:: Task description ::
Set down the lines below exactly as they stand, please. Go from the first through the one containing "structure tokens, strides".

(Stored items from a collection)

········

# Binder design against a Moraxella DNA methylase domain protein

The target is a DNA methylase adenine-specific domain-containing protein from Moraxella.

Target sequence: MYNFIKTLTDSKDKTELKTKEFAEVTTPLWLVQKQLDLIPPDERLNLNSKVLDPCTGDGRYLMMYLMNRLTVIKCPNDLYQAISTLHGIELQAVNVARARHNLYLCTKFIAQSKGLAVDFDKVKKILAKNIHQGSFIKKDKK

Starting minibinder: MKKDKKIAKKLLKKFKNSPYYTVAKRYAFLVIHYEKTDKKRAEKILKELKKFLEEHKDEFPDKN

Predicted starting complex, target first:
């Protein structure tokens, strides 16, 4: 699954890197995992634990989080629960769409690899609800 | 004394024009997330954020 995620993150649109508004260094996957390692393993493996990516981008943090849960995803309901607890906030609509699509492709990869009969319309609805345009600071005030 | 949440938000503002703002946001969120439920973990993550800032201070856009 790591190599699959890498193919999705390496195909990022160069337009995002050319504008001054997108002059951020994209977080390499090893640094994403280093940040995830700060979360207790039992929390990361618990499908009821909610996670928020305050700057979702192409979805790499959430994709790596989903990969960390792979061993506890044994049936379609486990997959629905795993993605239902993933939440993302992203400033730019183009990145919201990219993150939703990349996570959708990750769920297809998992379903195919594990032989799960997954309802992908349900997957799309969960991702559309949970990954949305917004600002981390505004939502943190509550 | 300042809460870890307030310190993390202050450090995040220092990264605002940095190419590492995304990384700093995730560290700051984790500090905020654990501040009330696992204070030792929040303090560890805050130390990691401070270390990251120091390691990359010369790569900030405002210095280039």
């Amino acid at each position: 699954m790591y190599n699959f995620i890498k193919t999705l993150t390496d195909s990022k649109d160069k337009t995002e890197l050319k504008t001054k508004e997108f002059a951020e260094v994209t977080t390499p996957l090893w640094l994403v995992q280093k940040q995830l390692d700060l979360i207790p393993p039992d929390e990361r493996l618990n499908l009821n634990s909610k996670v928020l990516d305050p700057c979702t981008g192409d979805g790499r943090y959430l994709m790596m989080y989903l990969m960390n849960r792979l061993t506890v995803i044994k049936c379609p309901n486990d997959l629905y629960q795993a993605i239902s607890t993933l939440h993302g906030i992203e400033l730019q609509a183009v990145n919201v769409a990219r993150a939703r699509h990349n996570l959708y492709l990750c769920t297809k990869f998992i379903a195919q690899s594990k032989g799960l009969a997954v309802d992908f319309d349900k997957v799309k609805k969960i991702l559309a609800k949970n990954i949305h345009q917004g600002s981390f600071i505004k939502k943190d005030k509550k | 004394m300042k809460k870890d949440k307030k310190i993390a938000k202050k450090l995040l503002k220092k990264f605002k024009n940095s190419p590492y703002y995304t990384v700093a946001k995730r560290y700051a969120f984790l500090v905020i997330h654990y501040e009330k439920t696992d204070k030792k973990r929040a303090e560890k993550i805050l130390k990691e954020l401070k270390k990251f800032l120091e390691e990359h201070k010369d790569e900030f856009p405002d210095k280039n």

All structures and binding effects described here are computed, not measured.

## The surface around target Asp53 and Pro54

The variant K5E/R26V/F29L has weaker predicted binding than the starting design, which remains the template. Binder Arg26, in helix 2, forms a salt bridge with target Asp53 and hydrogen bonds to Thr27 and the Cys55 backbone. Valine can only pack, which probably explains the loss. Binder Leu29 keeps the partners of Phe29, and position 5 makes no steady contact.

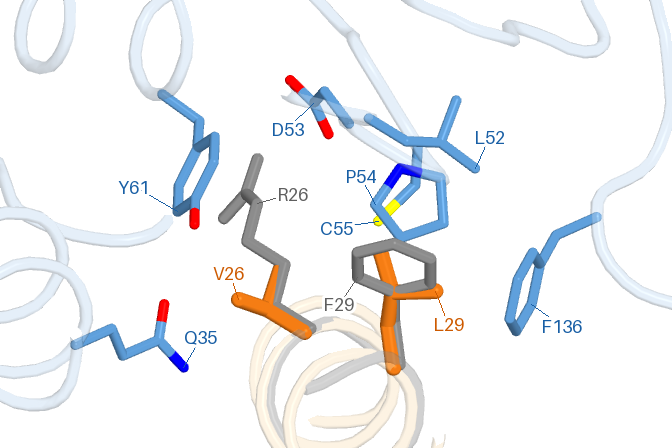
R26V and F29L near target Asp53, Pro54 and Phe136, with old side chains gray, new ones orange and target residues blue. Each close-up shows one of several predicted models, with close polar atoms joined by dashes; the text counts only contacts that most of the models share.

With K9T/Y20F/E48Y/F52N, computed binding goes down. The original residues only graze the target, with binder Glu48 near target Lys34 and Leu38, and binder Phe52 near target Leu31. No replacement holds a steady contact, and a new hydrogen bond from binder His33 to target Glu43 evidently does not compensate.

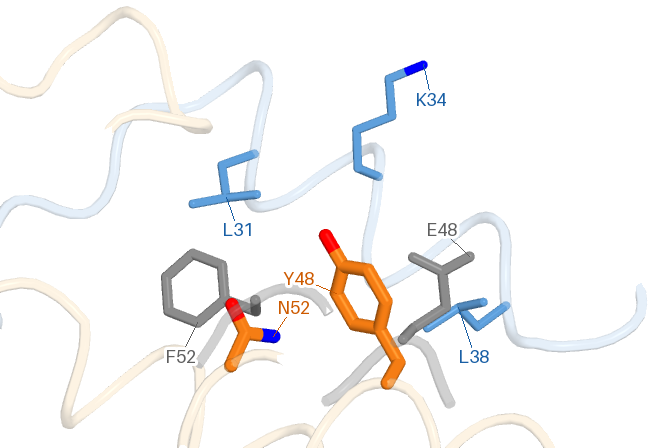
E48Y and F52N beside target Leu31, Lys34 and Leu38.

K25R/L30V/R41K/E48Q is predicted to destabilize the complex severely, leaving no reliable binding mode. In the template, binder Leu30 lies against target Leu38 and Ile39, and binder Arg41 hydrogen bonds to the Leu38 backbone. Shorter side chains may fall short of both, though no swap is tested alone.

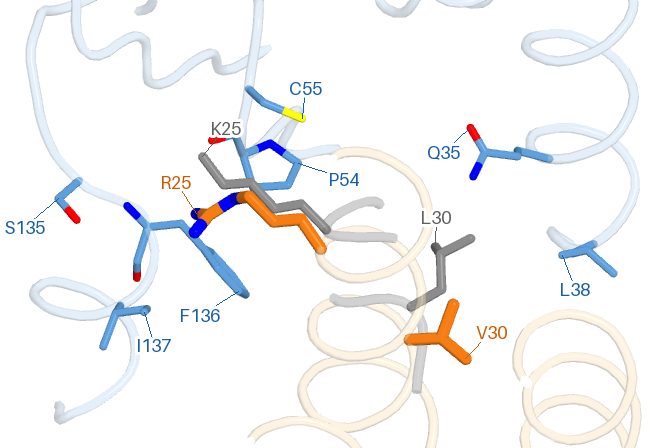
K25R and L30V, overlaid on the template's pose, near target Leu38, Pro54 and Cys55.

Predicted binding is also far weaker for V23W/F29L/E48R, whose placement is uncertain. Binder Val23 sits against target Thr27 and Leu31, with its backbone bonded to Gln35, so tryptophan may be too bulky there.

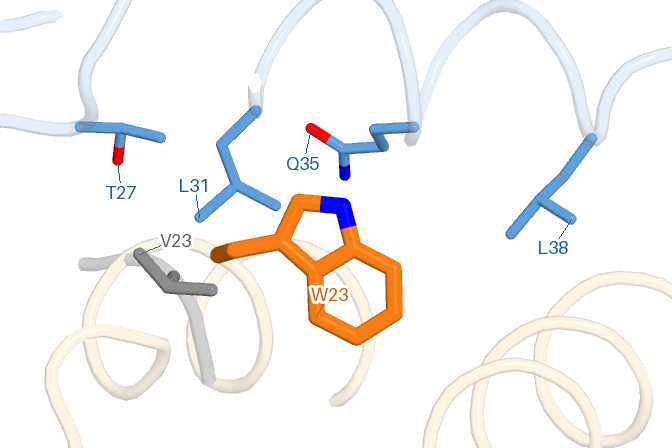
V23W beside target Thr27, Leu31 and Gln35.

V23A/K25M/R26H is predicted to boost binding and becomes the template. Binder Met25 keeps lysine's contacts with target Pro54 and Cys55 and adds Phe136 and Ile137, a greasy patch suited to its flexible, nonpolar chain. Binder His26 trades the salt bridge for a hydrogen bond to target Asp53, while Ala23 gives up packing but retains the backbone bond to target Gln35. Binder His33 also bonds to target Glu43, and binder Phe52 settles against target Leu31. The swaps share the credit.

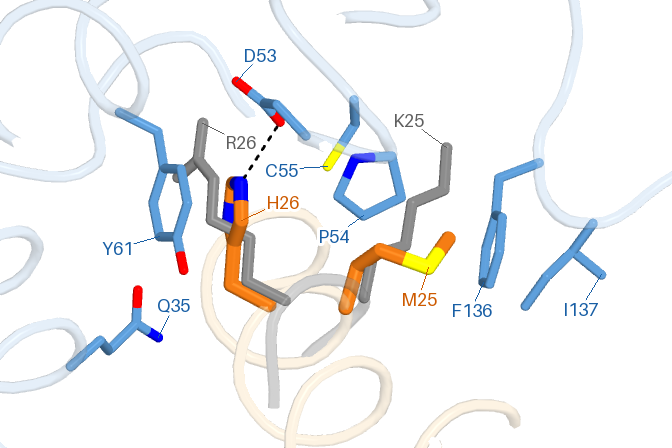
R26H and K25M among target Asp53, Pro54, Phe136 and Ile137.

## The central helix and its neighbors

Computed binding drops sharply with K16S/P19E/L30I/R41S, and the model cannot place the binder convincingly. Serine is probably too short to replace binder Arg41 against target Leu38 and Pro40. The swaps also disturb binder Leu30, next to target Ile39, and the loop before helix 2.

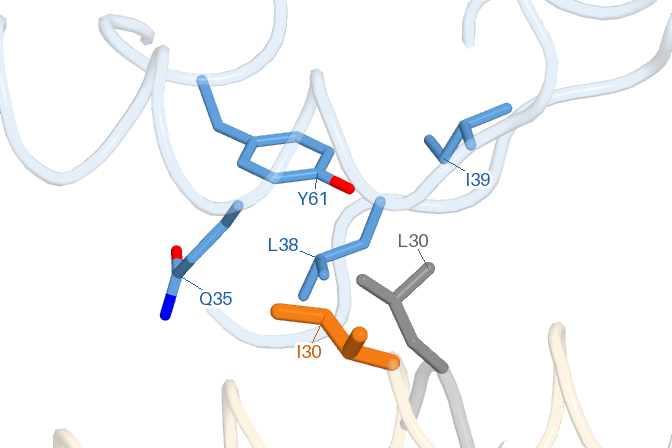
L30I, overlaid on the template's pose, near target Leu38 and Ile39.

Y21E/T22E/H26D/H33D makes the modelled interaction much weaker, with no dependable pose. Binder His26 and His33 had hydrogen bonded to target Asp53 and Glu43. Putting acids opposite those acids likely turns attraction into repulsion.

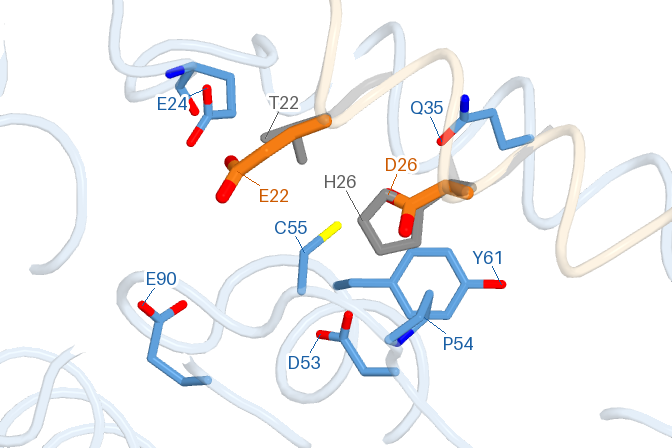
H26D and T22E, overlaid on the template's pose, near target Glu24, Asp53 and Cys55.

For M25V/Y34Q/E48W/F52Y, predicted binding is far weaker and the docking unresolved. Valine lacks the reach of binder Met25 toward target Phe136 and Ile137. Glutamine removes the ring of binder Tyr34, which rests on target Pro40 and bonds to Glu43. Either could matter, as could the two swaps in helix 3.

········

:: Written answer ::
# Binder design against a Moraxella DNA methylase domain protein

The target is a DNA methylase adenine-specific domain-containing protein from Moraxella.

Target sequence: MYNFIKTLTDSKDKTELKTKEFAEVTTPLWLVQKQLDLIPPDERLNLNSKVLDPCTGDGRYLMMYLMNRLTVIKCPNDLYQAISTLHGIELQAVNVARARHNLYLCTKFIAQSKGLAVDFDKVKKILAKNIHQGSFIKKDKK

Starting minibinder: MKKDKKIAKKLLKKFKNSPYYTVAKRYAFLVIHYEKTDKKRAEKILKELKKFLEEHKDEFPDKN

Predicted starting complex, target first:
């Protein structure tokens, strides 16, 4: 699954890197995992634990989080629960769409690899609800 | 004394024009997330954020 995620993150649109508004260094996957390692393993493996990516981008943090849960995803309901607890906030609509699509492709990869009969319309609805345009600071005030 | 949440938000503002703002946001969120439920973990993550800032201070856009 790591190599699959890498193919999705390496195909990022160069337009995002050319504008001054997108002059951020994209977080390499090893640094994403280093940040995830700060979360207790039992929390990361618990499908009821909610996670928020305050700057979702192409979805790499959430994709790596989903990969960390792979061993506890044994049936379609486990997959629905795993993605239902993933939440993302992203400033730019183009990145919201990219993150939703990349996570959708990750769920297809998992379903195919594990032989799960997954309802992908349900997957799309969960991702559309949970990954949305917004600002981390505004939502943190509550 | 300042809460870890307030310190993390202050450090995040220092990264605002940095190419590492995304990384700093995730560290700051984790500090905020654990501040009330696992204070030792929040303090560890805050130390990691401070270390990251120091390691990359010369790569900030405002210095280039």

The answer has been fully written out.